I think where we're at at the moment is what we believed is not core for us going forward has been identified and that has been dealt with. What we're now focused on is efficiency, growth and innovation. And so as we work through all of that and we work through all of those plans, we'll see how that all works through the various parts of the business. But there's no planned further divestments at this point from the current portfolio. But we have to keep moving forward and we have to keep on making progress. And so we'll keep looking at that and we'll keep reviewing that. But at the moment, I think there's real opportunity with what we've got left to do a lot more with. And I think if we do what we're meant to do and if we are disciplined and we execute that well, we will see a significant improvement in the performance of the business.
And then probably last one, I promise. If you think about divesting stuff, yeah, and you did that, does it come a point where shrinking to glory is as well done and the question becomes from your clients of scale and size? Are you big enough? Are you subcritical in some areas? Or do you think you have the right size? to serve your blue chip customer base globally?

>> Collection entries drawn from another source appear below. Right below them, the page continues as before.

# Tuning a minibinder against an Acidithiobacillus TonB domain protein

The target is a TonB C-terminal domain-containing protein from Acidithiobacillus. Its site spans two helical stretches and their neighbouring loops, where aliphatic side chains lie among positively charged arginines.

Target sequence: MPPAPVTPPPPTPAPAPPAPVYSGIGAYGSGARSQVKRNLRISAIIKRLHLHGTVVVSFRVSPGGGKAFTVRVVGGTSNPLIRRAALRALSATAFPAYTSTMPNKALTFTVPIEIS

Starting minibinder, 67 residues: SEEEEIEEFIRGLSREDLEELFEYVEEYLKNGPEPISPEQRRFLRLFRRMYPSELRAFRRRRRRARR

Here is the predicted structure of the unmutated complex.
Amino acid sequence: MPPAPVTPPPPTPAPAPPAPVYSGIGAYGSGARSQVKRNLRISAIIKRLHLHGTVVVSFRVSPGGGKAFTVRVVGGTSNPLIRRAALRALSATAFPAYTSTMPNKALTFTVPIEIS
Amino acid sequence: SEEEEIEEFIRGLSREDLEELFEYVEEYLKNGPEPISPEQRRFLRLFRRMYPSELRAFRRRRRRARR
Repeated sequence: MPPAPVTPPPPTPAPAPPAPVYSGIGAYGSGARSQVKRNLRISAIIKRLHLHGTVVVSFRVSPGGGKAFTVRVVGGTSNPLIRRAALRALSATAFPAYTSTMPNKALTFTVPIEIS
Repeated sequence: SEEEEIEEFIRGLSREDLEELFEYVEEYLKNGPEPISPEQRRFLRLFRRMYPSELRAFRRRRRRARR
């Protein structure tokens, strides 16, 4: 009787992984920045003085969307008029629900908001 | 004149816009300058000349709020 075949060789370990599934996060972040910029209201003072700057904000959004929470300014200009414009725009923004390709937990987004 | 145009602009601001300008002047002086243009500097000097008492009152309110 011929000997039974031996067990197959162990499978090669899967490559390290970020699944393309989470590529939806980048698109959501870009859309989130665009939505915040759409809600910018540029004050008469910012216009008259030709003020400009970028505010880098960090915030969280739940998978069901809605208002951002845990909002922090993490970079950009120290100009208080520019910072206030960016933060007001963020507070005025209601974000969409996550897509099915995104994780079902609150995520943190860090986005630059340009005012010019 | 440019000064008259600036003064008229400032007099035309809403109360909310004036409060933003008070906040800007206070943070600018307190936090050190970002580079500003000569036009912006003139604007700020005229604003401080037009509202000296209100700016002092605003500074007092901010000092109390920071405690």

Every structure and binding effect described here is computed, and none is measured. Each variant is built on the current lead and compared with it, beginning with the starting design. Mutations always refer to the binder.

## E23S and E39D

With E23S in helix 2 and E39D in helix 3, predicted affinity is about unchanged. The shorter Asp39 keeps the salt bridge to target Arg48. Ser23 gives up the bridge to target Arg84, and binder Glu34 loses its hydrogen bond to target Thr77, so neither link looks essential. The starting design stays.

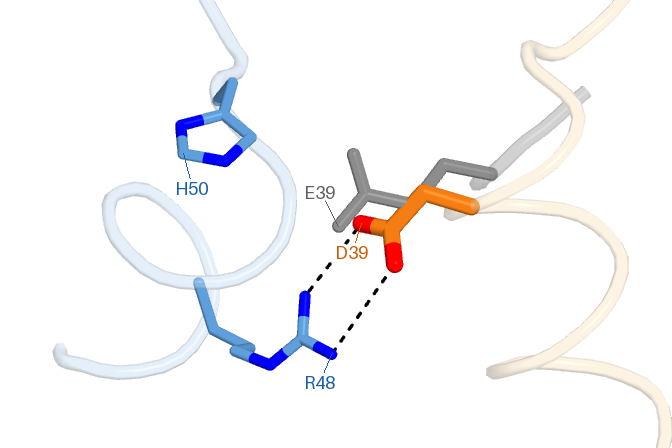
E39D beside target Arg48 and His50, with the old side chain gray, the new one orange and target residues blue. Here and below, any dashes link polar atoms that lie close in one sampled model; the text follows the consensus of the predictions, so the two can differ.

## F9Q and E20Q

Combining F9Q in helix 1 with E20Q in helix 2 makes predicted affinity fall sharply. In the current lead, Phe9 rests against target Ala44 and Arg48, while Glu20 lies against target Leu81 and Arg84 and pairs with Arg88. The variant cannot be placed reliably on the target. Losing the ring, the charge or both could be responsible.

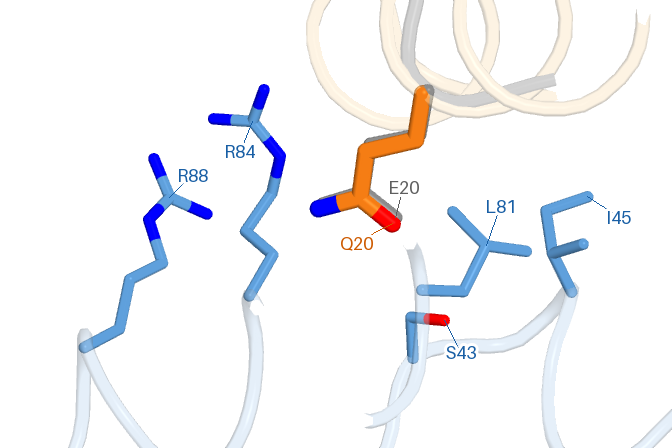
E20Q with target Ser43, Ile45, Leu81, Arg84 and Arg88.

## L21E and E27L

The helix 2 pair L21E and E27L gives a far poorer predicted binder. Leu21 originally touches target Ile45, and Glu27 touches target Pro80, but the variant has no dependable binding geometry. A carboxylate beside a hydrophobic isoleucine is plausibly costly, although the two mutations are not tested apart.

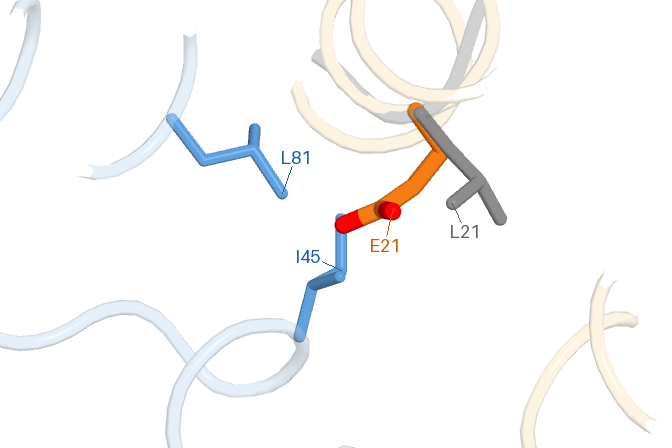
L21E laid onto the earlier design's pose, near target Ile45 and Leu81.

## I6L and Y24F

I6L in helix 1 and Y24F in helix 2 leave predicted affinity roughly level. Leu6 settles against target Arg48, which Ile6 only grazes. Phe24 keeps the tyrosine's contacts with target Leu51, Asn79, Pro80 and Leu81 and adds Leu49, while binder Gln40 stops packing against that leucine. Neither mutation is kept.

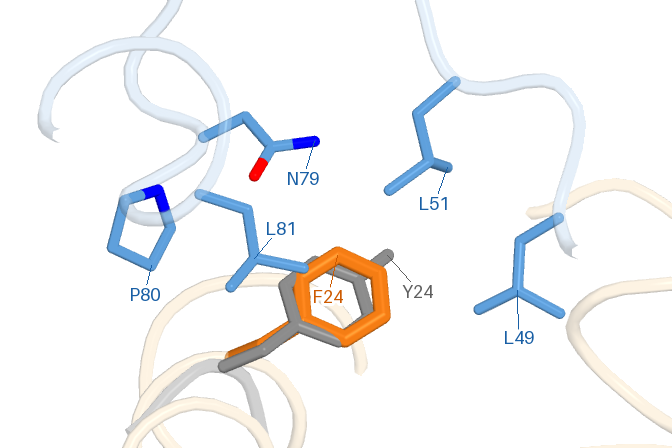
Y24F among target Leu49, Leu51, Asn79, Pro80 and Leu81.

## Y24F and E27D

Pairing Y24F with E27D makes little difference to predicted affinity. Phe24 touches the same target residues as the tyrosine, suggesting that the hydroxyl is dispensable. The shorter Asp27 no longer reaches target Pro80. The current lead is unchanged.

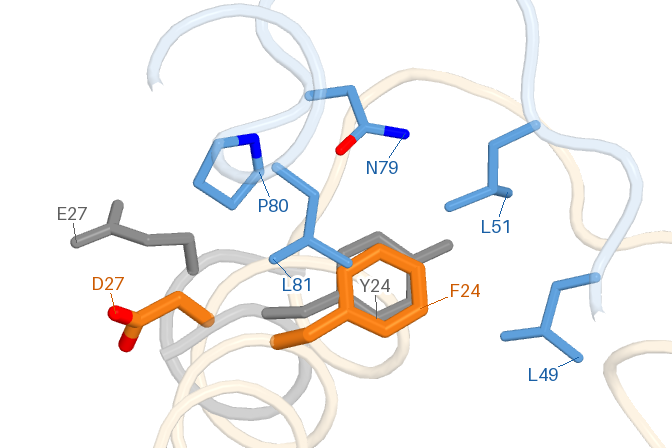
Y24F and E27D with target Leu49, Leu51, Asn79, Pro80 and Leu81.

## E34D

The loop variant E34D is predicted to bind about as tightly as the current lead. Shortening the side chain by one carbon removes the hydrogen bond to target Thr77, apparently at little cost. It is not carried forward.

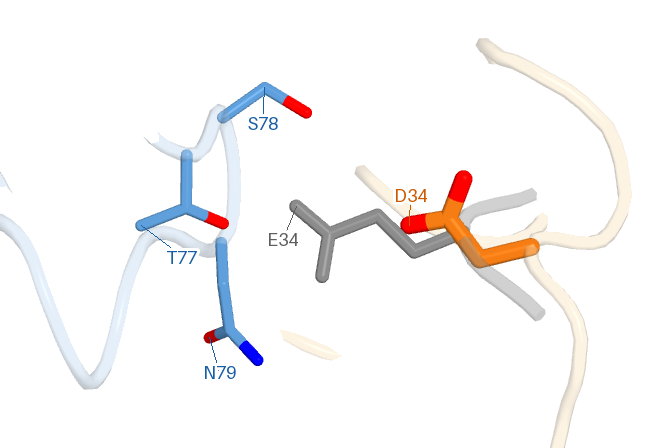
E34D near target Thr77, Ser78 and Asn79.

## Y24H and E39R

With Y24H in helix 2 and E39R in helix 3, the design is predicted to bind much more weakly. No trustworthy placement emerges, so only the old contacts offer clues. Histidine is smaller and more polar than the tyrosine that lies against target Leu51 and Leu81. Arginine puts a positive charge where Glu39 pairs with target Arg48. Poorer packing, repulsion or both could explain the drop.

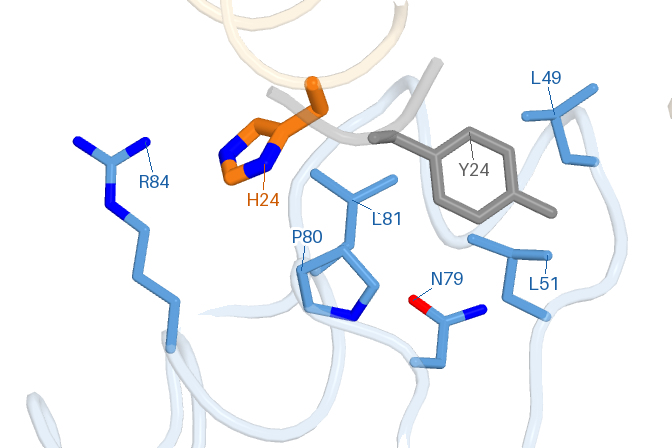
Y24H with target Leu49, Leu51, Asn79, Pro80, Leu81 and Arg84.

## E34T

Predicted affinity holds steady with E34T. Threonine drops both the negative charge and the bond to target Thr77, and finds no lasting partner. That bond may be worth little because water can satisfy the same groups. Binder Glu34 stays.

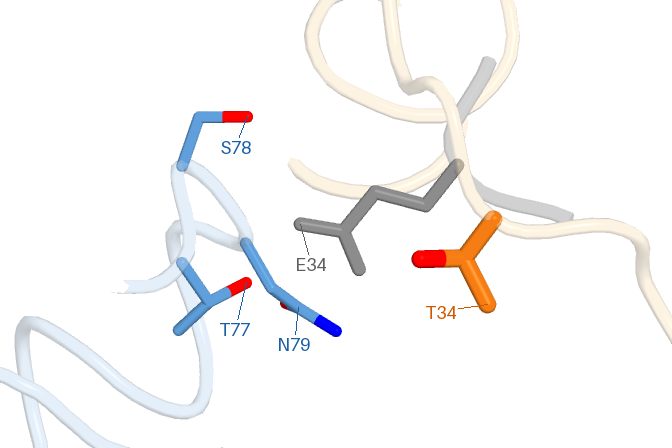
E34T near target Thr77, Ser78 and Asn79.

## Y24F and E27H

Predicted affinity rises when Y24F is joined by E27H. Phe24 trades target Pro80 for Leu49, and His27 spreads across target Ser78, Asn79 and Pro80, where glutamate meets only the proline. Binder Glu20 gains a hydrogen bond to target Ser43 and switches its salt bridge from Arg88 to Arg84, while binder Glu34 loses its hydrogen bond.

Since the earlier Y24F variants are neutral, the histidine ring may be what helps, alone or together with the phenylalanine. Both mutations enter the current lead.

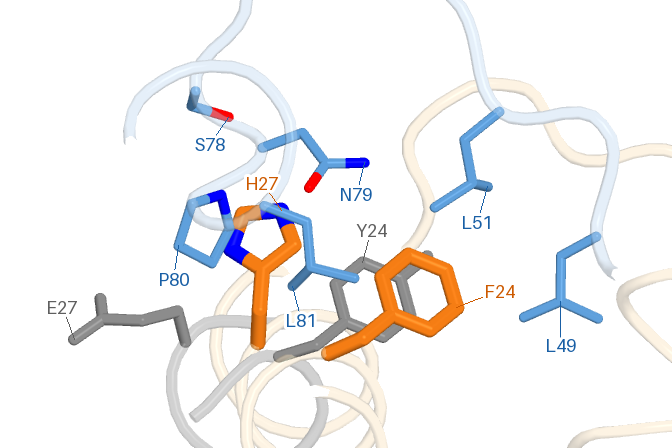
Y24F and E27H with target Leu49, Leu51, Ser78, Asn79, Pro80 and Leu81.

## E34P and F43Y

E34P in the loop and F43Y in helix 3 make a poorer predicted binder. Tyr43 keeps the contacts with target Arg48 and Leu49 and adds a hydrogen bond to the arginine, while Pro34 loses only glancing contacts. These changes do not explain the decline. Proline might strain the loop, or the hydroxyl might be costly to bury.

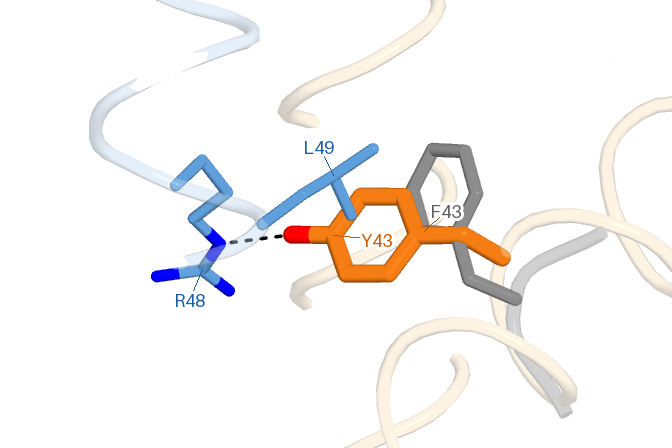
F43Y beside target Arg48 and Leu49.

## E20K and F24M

For the markets that we serve, the niche areas, the engineering expertise, the manufacturing expertise, I think what we provide is something that a lot of other companies don't provide. What we need to do is find more of those customers. We've got a really good geographic footprint, so that's really helpful, and we can provide a service that, as I said, a lot of other companies cannot do. We need to do that better, and we need to do more of it. But the size and scale of the business at the moment, I think, is good. Right. Thank you very much, everyone. Thank you for attending.